Молекула ДНК одной хромосомы среднего размера содержит 150x106 пар нуклеотидов и имеет длину около 4 см. Молекулы такого размера чувствительны к механическим воздействиям, возникающим в растворе в процессе выделения, и часто фрагментируются. В ходе выделения получают молекулы ДНК значительно меньше исходных, но всё равно очень большие — тысячи или десятки тысяч пар нуклеотидов. Такие молекулы неудобны для исследований, и их приходится дополнительно фрагментировать.

Расщепление ДНК с помощью рестриктаз

Для фрагментирования используют рестриктазы (ферменты, расщепляющие ДНК) или рестрикционные эндонуклеазы (от англ. restriction endonucleases), выделенные из бактериальных клеток. Эти ферменты in vivo участвуют в узнавании и разрушении чужеродных для бактерий ДНК, расщепляя внутренние участки молекулы на сравнительно небольшие фрагменты. Рестриктазы узнают специфические последовательности из 4—6, реже 8—12 нуклеотидов в двухцепочечной молекуле ДНК (сайты рестрикции) и «разрезают» её в местах локализации этих последовательностей. Количество образующихся рестрикционных фрагментов ДНК при использовании одной рестриктазы зависит от количества сайтов рестрикции, а размер фрагментов определяется положением этих сайтов по всей длине исходной молекулы ДНК.

Известно более 500 различных типов рестриктаз бактериального происхождения, причём каждый из этих ферментов узнаёт свою специфическую последовательность (рис. 4-62). С помощью набора рестриктаз можно разрезать молекулу ДНК на фрагменты желаемой длины. Например, для изучения первичной структуры (метод секвенирования) удобны фрагменты размером около 300 пар нуклеотидов. Следовательно, ДНК одной хромосомы в 150x10⁶ пар нуклеотидов нужно разрезать на 500 000 фрагментов и каждый из фрагментов изучать отдельно.
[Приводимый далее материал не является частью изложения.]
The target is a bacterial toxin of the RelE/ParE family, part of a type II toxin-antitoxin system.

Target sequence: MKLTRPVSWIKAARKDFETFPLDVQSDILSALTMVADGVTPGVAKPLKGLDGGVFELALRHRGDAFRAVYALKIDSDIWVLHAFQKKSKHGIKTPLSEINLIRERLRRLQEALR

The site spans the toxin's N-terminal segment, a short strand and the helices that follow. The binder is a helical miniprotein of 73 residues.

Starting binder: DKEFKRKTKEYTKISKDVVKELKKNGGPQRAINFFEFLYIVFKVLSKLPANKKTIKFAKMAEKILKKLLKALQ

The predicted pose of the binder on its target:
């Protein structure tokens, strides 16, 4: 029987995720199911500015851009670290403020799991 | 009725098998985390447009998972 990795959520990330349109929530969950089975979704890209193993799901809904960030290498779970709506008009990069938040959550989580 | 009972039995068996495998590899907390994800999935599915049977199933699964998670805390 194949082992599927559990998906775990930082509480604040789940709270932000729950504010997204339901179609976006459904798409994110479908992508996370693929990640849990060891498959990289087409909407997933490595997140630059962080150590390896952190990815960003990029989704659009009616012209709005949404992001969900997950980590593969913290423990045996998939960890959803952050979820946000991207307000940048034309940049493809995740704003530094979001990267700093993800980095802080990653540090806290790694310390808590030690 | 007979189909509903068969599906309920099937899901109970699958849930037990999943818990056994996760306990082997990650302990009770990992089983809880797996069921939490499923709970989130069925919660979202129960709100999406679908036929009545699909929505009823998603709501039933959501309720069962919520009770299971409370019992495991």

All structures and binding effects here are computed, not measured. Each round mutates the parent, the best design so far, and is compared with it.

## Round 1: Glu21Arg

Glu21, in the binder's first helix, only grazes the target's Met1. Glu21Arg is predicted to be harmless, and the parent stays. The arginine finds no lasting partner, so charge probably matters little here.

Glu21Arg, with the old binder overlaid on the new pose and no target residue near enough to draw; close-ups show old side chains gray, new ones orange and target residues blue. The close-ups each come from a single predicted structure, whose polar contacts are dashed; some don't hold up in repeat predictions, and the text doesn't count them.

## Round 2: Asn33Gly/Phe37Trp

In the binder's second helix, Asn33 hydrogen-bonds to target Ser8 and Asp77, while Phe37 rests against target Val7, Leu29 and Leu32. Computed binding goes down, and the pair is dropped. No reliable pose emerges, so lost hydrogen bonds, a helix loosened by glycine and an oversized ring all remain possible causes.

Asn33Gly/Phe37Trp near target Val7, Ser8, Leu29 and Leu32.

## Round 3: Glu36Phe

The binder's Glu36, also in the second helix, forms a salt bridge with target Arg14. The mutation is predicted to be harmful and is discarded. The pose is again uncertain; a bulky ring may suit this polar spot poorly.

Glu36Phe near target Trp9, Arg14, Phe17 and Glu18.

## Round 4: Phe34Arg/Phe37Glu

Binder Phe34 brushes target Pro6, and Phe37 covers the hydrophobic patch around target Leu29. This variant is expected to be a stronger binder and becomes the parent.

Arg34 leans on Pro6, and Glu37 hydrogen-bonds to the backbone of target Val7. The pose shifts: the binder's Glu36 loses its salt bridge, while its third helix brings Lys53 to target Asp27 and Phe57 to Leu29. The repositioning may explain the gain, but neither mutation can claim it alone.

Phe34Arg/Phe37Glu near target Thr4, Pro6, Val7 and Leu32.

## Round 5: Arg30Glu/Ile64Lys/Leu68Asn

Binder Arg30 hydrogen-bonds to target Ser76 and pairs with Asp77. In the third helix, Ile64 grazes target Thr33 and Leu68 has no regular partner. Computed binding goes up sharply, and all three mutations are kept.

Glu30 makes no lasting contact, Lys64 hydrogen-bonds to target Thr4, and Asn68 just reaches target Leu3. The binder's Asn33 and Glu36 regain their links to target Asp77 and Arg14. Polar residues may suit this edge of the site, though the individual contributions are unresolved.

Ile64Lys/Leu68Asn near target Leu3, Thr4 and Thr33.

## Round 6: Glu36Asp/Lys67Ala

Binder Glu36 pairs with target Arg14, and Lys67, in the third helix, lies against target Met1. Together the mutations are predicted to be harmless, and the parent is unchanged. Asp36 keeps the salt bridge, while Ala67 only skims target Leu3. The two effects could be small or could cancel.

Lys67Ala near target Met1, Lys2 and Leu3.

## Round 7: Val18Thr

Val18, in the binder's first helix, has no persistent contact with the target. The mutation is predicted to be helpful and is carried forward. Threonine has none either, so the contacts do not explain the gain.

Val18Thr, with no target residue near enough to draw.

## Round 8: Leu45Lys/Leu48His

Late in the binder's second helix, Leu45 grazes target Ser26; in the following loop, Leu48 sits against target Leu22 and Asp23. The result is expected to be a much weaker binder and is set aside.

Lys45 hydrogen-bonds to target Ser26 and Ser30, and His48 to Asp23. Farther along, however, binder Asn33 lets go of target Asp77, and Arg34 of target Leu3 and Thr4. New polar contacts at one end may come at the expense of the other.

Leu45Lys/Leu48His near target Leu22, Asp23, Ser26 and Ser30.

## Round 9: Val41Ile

Рис. 4-62. Последовательность нуклеотидов в ДНК, узнаваемая тремя наиболее часто используемыми рестриктазами. Рестрикцирующие нуклеазы получают из различных бактерий: НРА I — Haemophilus parainfluenzae; Eco RI — из Escherichia coli', Hind III — из Haemophilus influenzae. Рестриктазы типа 1 расщепляют ДНК с образованием «слепых» концов, а другие (типа 2) с образованием по месту разрыва одноцепочечных «липких» концов

Образующиеся в результате рестрикции фрагменты ДНК могут быть исследованы методом электрофореза в агарозном или полиакриламидном геле. Выявление ДНК в геле возможно в присутствии бромида этидия, связывающегося с фрагментами молекулы и дающего специфическое розовое окрашивание в ультрафиолетовой области спектра.